Question

Bakelite is made from phenol and formaldehyde. The initial reaction between the two compounds is an example of (a) free radical reaction (b) aromatic nucleophilic substitution (c) aromatic electrophilic substitution (d) aldol reaction

Short answer

The initial reaction is an aromatic electrophilic substitution.

Step-by-step solution

Understanding the Starting Compounds

Before identifying the type of reaction, it's crucial to understand the nature of the starting compounds: phenol and formaldehyde. Phenol is an aromatic compound with an OH group attached to its benzene ring. Formaldehyde is the simplest aldehyde, containing a carbonyl group, which is known for its reactive nature.

Knowing the Possible Reactions

Next, we must consider the potential reactions listed in the choices: - **Free radical reaction**: Involves species with unpaired electrons, typically needing conditions initiating radical formation. - **Aromatic nucleophilic substitution**: Uncommon due to the stability of benzene's ring but typically involves substitution of a ring-bound group. - **Aromatic electrophilic substitution**: Common in aromatic compounds; electrophiles attack the electron-rich benzene ring. - **Aldol reaction**: Involves condensation between carbonyl compounds (ketones or aldehydes) typically resulting in 23-disubstituted butenal or butenol.

Match Reaction Type with Phenol and Formaldehyde

Phenol, as an aromatic compound, is prone to electrophilic attack on its electron-rich ring. Formaldehyde can act as an electrophile due to its electron-deficient carbonyl carbon. This setup aligns closely with aromatic electrophilic substitution where electrophiles substitute a hydrogen atom on an aromatic ring.
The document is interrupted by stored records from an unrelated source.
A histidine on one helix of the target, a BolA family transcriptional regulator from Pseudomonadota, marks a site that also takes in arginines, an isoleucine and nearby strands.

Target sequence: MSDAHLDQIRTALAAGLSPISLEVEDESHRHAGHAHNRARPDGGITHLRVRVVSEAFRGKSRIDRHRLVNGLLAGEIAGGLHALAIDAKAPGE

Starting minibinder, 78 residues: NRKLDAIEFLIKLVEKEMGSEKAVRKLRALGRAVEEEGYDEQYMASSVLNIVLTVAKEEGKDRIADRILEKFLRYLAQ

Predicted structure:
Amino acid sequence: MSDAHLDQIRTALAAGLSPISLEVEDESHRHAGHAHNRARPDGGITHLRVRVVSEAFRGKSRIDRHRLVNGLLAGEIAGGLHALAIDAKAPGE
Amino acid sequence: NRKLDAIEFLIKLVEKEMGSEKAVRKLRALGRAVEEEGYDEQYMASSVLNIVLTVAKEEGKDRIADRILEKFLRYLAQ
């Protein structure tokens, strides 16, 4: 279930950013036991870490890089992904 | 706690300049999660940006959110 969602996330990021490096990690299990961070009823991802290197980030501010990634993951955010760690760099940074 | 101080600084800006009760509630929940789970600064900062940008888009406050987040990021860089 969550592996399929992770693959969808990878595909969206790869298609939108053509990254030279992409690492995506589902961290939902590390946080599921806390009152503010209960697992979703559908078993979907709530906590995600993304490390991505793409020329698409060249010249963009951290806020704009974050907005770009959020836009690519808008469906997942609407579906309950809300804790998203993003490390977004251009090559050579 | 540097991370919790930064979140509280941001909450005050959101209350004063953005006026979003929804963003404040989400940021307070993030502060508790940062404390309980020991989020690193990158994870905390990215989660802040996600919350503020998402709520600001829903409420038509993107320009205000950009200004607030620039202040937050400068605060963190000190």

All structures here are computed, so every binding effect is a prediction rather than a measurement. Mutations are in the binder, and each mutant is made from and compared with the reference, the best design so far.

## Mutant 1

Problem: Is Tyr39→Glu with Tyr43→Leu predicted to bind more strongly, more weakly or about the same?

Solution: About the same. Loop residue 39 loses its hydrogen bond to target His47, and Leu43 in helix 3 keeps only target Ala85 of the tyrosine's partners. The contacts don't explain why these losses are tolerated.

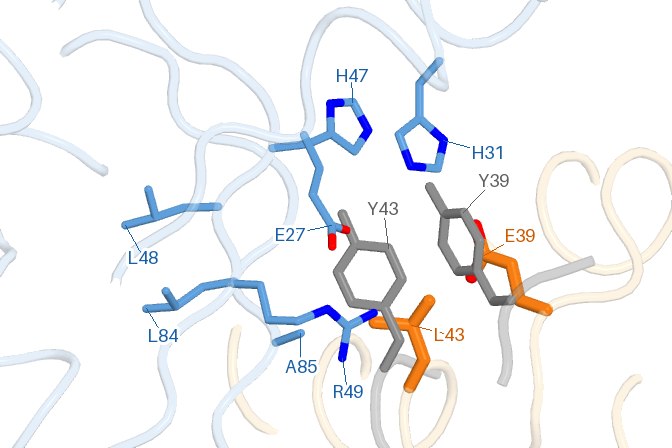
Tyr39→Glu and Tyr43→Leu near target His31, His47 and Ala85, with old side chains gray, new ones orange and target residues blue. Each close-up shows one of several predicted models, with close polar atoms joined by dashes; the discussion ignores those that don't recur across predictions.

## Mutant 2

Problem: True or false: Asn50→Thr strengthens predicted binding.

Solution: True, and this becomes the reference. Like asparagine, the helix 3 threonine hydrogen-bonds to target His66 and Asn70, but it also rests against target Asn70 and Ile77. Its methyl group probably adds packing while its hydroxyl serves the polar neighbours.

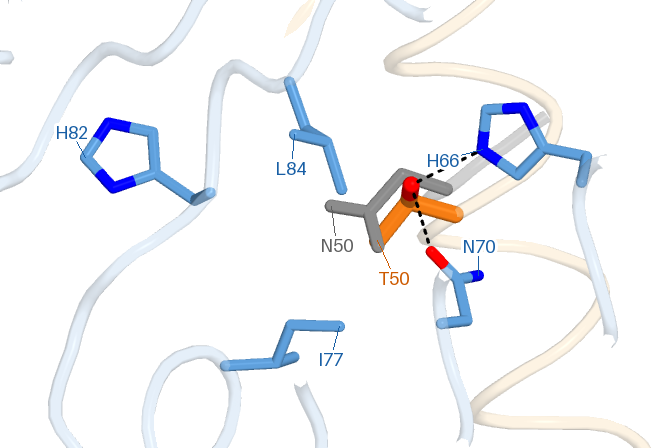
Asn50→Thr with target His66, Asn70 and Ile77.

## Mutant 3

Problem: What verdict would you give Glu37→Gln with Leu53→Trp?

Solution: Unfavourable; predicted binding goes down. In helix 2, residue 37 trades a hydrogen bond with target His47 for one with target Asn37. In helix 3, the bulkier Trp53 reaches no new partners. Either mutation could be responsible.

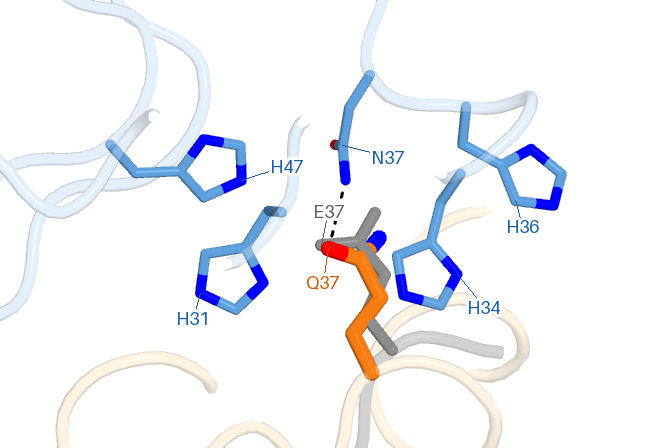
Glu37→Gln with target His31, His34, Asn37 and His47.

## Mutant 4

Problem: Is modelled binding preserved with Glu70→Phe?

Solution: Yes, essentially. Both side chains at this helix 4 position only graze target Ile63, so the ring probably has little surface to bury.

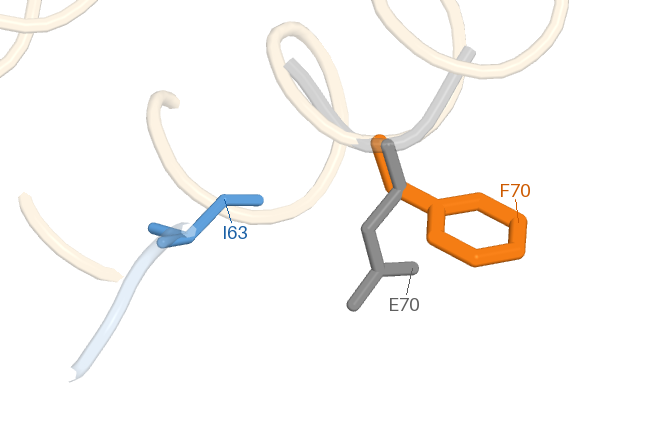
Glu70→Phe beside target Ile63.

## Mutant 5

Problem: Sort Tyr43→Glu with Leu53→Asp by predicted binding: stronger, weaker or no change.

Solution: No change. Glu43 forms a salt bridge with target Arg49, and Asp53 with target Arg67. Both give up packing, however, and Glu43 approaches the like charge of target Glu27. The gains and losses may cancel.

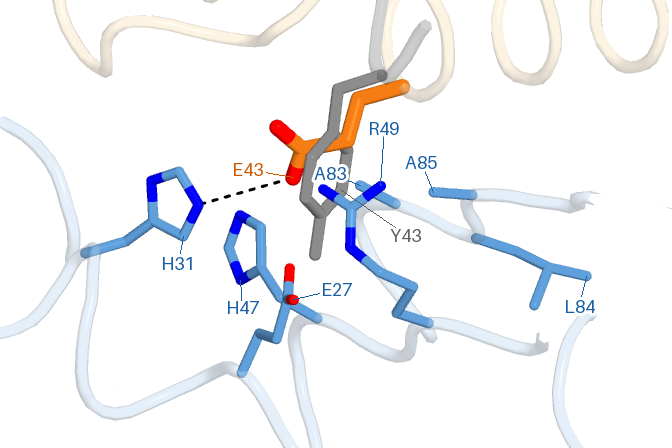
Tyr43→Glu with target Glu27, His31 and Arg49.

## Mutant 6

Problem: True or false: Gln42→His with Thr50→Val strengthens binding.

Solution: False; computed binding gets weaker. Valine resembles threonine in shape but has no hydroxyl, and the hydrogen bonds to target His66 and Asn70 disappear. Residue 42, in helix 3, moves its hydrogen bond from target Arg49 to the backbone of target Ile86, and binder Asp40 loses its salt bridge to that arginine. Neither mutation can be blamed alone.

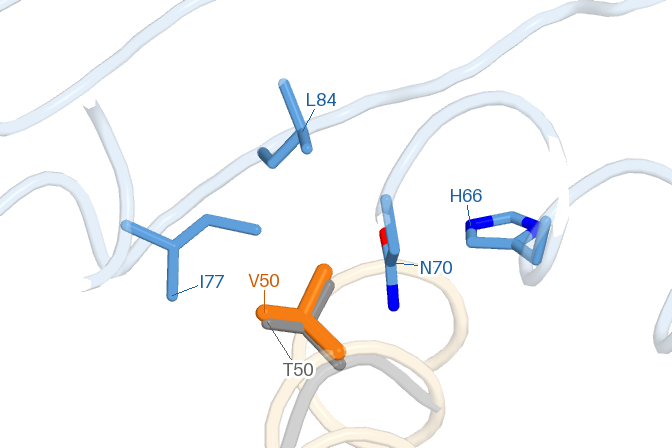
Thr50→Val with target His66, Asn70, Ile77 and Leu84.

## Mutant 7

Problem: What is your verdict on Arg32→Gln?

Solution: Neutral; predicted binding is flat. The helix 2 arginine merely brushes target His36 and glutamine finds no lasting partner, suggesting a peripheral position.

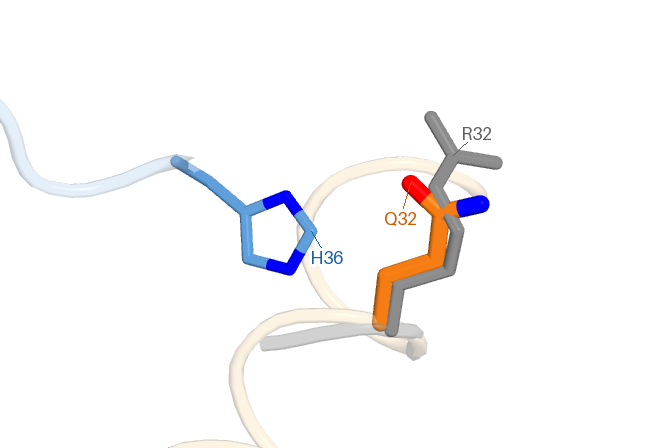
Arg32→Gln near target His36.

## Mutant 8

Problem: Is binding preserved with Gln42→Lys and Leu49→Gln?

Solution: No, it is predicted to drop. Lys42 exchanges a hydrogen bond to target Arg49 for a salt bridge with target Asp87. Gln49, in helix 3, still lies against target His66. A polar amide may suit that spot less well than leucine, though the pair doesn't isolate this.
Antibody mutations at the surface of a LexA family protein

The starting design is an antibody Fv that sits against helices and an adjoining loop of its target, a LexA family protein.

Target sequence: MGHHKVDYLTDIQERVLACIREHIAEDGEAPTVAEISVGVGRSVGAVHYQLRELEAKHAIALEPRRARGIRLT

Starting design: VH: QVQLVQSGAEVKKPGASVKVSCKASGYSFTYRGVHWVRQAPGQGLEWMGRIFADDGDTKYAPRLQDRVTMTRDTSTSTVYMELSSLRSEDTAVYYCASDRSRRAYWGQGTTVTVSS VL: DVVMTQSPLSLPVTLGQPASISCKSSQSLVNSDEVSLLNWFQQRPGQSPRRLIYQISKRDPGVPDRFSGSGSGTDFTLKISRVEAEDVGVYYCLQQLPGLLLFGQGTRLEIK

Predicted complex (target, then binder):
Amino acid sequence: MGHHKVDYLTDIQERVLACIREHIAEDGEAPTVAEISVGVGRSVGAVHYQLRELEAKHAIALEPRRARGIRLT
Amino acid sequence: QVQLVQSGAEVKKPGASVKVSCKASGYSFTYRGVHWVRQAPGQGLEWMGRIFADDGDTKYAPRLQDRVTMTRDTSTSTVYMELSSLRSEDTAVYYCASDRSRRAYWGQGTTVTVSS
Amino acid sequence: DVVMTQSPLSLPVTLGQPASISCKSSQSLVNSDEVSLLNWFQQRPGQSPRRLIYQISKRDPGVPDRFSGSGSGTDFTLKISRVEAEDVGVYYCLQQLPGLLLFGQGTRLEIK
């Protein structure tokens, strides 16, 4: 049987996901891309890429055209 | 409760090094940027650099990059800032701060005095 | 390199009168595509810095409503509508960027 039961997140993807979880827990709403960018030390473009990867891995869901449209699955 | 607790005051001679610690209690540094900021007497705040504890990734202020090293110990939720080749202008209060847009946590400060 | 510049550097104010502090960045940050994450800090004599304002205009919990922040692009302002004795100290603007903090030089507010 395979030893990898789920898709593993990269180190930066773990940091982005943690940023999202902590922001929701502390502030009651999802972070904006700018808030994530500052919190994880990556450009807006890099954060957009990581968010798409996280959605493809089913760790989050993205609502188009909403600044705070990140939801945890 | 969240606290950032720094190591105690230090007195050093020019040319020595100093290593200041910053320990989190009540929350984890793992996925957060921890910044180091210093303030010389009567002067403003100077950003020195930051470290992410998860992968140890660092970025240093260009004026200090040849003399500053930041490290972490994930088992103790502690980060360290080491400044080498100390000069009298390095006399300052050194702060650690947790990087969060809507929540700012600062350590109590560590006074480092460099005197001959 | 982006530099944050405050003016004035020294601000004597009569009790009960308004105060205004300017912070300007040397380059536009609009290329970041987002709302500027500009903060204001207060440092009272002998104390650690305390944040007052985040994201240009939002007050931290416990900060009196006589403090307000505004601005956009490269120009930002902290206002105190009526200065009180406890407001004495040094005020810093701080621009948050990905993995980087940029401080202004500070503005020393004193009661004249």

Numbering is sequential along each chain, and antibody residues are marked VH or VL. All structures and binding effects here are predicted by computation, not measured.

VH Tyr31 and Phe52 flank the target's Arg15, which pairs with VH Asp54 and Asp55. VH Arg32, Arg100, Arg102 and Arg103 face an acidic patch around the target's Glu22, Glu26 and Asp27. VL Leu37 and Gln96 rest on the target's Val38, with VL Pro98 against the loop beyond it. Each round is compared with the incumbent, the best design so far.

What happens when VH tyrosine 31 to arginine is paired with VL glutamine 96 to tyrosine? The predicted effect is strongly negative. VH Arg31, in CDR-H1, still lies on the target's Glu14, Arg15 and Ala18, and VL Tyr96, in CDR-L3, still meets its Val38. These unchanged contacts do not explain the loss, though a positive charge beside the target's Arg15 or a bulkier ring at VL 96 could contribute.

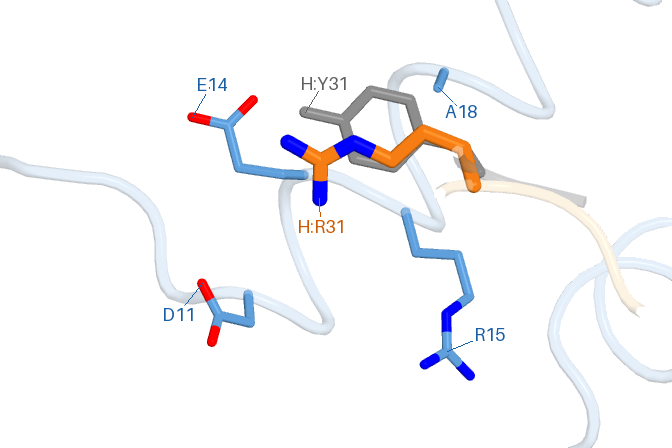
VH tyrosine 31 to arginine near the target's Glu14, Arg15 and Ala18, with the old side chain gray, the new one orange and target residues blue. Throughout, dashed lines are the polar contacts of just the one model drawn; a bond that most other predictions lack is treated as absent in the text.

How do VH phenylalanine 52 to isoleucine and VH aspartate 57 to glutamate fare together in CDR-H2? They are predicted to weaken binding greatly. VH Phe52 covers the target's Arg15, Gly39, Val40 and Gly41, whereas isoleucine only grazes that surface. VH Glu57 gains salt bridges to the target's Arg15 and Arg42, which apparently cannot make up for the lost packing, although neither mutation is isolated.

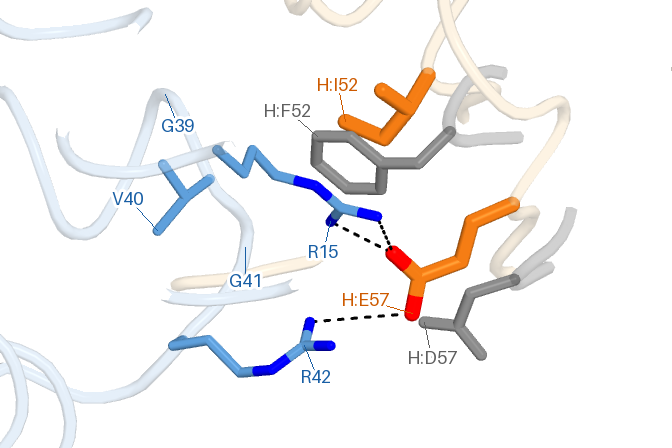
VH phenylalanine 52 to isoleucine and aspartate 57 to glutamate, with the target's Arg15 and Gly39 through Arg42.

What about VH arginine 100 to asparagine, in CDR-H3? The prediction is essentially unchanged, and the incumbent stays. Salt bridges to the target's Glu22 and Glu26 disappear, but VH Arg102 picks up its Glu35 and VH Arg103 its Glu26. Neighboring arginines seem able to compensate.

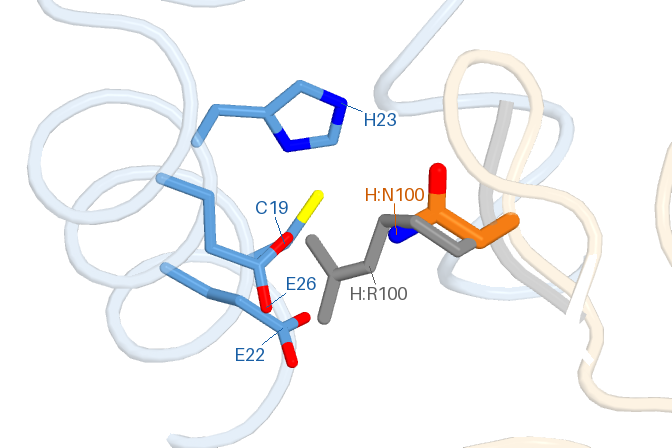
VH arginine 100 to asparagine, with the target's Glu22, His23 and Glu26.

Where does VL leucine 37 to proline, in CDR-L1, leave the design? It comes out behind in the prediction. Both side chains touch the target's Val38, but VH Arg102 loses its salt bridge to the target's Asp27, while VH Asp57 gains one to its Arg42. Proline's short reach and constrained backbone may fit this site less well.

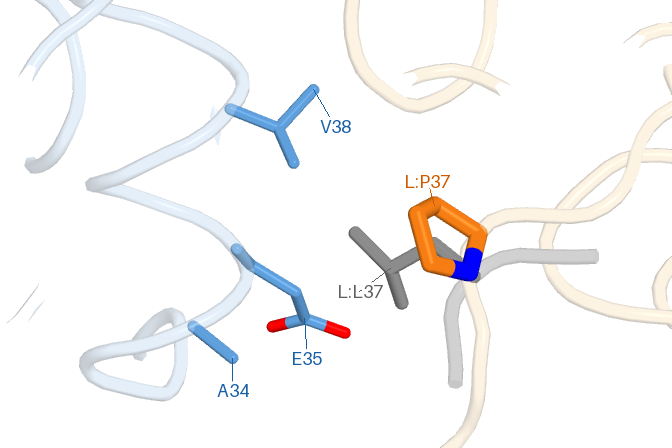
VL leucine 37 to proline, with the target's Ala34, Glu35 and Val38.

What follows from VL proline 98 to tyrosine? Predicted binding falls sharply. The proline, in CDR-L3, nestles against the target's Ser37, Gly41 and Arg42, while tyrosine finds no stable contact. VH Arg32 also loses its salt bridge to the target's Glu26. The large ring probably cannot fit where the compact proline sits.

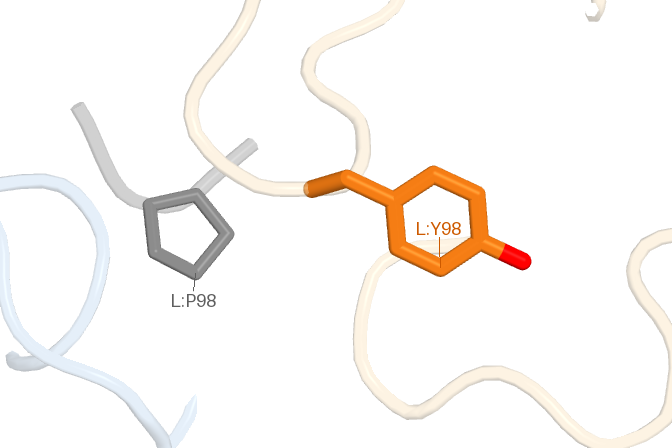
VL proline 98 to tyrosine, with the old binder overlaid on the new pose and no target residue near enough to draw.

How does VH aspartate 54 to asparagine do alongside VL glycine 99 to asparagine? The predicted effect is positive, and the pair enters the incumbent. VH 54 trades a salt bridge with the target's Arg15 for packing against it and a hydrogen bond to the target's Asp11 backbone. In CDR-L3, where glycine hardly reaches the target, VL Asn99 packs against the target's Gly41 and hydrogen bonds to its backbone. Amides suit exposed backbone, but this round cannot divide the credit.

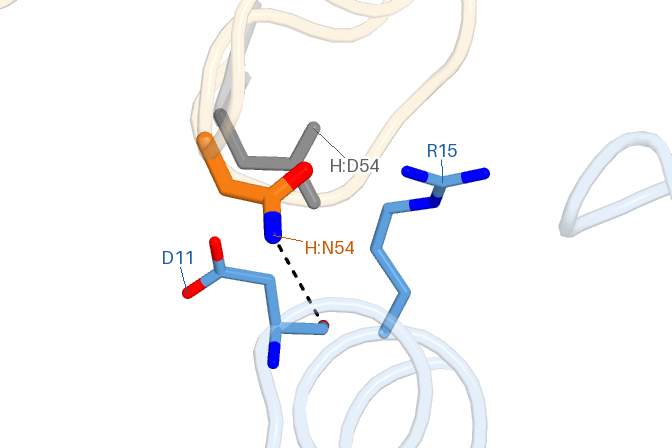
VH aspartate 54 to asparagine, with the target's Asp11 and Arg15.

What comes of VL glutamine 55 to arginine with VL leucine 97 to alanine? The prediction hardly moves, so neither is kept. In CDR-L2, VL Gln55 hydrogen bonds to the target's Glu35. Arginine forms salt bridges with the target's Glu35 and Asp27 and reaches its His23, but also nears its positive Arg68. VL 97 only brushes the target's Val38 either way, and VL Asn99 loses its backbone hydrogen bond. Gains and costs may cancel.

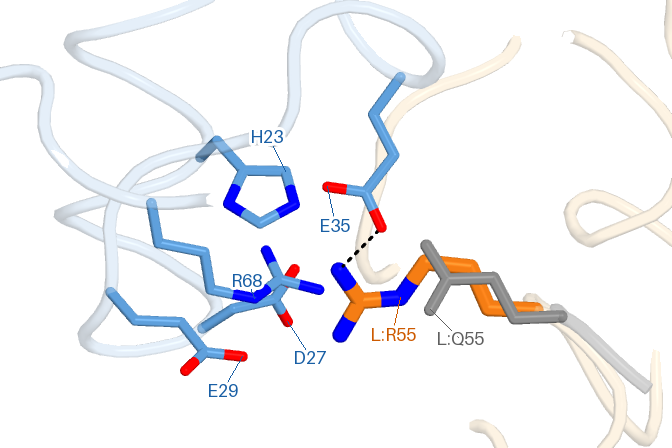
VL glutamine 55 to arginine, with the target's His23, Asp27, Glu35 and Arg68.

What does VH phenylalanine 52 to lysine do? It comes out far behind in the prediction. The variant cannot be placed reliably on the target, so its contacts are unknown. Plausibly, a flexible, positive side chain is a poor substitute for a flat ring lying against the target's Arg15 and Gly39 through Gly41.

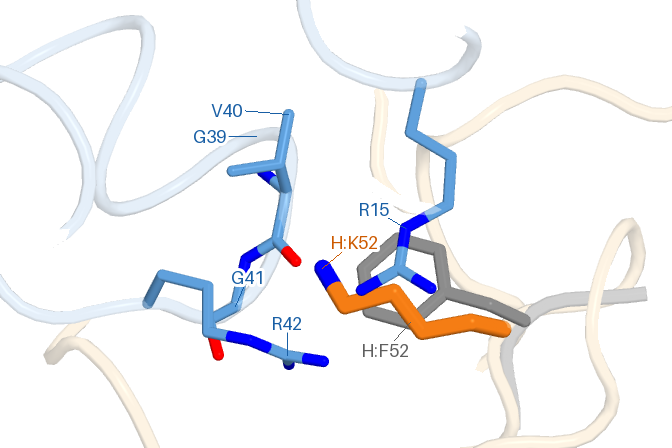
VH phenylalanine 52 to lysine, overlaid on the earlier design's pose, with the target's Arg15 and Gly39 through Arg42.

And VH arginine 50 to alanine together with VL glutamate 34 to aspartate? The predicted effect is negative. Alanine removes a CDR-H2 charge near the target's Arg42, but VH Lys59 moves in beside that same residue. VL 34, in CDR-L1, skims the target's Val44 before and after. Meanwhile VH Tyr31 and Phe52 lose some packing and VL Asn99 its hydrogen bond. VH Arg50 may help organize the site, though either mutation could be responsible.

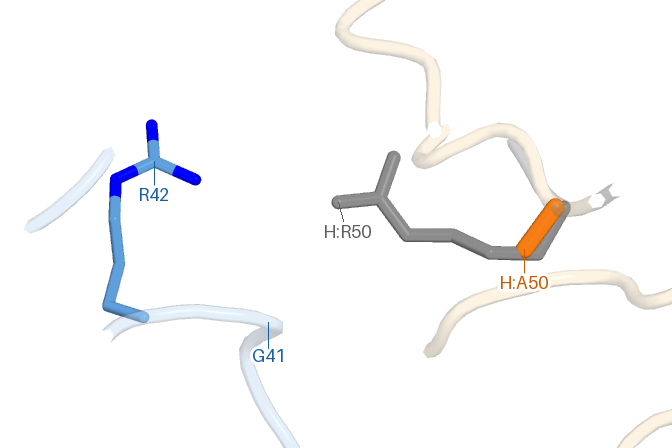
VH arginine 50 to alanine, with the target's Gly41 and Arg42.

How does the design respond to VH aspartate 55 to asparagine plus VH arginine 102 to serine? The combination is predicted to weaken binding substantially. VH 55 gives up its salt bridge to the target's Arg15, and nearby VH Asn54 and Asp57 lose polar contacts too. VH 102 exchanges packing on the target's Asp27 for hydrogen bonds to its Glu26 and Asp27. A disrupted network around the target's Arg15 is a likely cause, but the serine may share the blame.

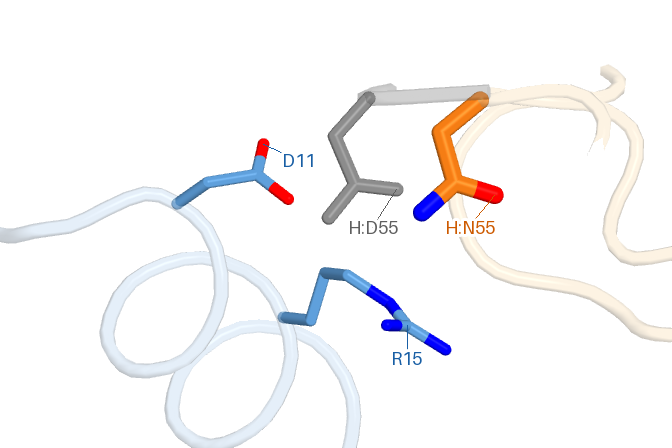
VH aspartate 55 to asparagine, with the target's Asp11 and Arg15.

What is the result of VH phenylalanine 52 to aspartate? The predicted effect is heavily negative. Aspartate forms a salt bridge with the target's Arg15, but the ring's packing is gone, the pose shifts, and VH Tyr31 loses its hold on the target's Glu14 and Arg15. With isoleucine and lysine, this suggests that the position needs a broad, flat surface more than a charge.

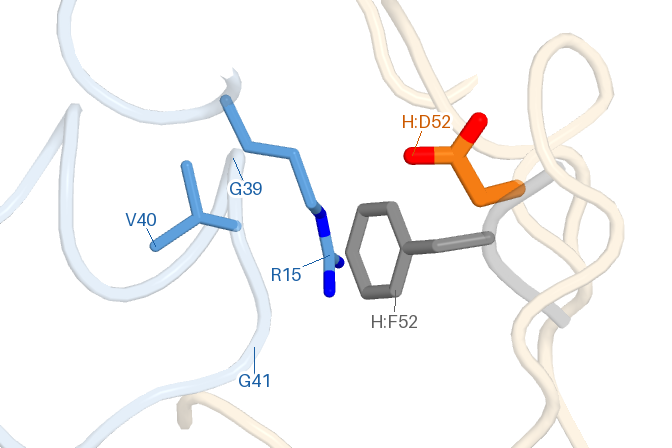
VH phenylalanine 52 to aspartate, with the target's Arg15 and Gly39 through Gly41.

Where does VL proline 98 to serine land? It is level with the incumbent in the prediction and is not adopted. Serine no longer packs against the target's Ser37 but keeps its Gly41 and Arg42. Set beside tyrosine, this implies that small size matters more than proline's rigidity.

Identifying the Correct Reaction

Given that the reaction matches the characteristics of electrophilic substitution—specifically within an aromatic compound like phenol—the correct choice among the options is the aromatic electrophilic substitution reaction. This initial interaction is fundamental to the polymerization that forms Bakelite.

Key concepts

Bakelite Synthesis

Bakelite, one of the first synthetic plastics, is created through a polymerization process involving phenol and formaldehyde. This reaction is known for its significance in the development of synthetic resins. The synthesis begins with the initial combination of phenol and formaldehyde, undergoing a type of reaction that is pivotal for the creation of Bakelite. This involves aromatic electrophilic substitution, where the electron-rich benzene ring in phenol is attacked by the electrophile, which in this context is generated from formaldehyde.

During the reaction process, formaldehyde provides the reactive sites that lead to the formation of methylene bridges, connecting phenol units. This results in a network polymer structure, granting Bakelite its desirable properties such as rigidity, heat resistance, and electrical non-conductivity. The polymerization that solidifies Bakelite occurs through step-growth polymerization, where small molecules slowly build onto each other. This gradual building forms larger chains and cross-links, which are essential for creating the characteristic high-strength network structure of Bakelite.

Phenol Reaction Chemistry

Phenol is a unique compound due to its structure—a benzene ring bonded with a hydroxyl (OH) group. This configuration makes phenol an excellent candidate for reactions involving electrophilic substitution. The aromatic ring in phenol is electron-rich, making it susceptible to attack by electrophiles.

The hydroxyl group on phenol activates the benzene ring, increasing its electron density. This highlights phenol’s ability to participate in electrophilic substitution reactions more readily compared to benzene alone. Typically, substitutions occur at the ortho and para positions relative to the hydroxyl group, because these positions are most activated by the OH group’s electron-donating effect.
Consequently, this aspect of phenol reaction chemistry is crucial in several industrial and laboratory syntheses, including the formation of polymers like Bakelite.

Formaldehyde Reaction Chemistry

Formaldehyde is known for its high reactivity, attributed to its simple structure as the smallest aldehyde with a carbonyl group (C=O). Its electron-deficient carbon atom makes it an effective electrophile, which is fundamental in its reactivity with compounds possessing electron-rich centers.

In the context of Bakelite synthesis, formaldehyde's role is particularly crucial. Its electrophilic nature enables it to react with phenol in the aromatic electrophilic substitution process. This reaction results in the formation of methylene bridges linking aromatic units. These bridges are central to building the robust three-dimensional network required in Bakelite's final polymer structure.

Moreover, formaldehyde is versatile in chemistry, often used in other types of reactions such as crosslinking and various forms of polymerization, exhibiting its wide range of applications beyond just the creation of Bakelite.